TO DO –
For the data that follows, give the number of lines in which "Scientist" appears. Add nothing to it.

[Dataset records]
* * * * * * *

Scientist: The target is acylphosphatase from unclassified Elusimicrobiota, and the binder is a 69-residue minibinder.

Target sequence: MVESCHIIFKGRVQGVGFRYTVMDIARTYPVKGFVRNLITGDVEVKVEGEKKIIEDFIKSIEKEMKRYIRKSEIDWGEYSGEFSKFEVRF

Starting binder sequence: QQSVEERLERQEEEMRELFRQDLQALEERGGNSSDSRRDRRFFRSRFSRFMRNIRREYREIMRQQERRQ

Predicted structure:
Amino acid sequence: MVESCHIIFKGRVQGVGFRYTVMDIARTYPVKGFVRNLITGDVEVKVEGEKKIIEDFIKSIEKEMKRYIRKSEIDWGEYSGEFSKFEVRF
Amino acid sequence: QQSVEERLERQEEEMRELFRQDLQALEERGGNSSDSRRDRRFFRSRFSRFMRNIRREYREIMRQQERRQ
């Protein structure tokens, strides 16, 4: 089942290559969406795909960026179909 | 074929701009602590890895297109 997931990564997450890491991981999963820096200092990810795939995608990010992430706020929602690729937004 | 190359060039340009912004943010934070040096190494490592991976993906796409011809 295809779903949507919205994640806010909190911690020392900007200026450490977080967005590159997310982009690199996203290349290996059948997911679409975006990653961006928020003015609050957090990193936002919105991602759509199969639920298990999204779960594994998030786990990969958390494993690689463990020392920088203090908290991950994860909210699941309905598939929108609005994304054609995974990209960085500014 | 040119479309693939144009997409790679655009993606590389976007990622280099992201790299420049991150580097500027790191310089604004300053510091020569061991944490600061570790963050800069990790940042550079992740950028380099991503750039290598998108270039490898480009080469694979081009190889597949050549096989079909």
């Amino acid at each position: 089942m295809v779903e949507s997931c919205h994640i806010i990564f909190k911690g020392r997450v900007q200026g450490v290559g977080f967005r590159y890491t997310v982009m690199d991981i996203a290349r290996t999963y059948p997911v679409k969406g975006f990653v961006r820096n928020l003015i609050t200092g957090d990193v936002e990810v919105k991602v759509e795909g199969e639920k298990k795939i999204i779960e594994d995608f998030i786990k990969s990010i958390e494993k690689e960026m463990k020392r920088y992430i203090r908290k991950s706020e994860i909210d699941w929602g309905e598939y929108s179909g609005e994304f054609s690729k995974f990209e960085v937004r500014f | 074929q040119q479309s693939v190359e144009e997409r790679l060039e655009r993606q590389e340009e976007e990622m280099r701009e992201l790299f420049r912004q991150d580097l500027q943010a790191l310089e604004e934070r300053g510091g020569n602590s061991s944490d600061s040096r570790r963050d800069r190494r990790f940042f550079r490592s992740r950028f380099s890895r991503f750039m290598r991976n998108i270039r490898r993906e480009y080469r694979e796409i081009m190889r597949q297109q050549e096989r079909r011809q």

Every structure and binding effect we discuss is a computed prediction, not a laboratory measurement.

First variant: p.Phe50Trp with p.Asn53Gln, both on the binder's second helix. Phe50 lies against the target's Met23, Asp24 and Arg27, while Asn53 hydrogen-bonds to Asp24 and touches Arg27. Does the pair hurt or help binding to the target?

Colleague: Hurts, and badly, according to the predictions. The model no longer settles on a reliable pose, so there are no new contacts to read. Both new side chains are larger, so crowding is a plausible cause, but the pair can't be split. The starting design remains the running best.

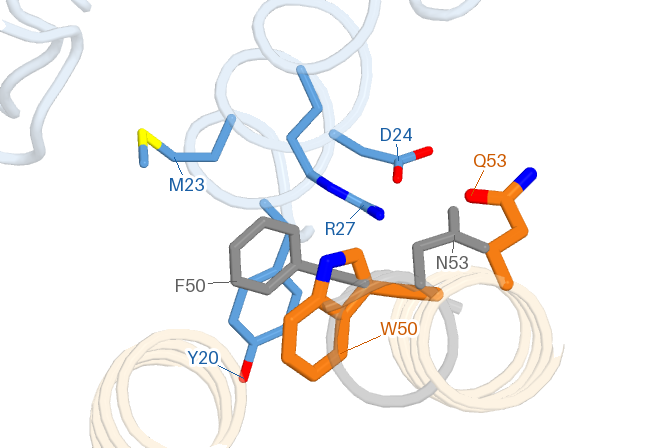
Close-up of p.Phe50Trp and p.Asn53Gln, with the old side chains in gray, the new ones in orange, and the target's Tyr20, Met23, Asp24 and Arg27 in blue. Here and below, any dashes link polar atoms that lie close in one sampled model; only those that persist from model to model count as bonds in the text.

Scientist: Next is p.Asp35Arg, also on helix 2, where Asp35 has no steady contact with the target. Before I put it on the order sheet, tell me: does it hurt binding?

* * * * * * *

YOUR RESPONSE –
2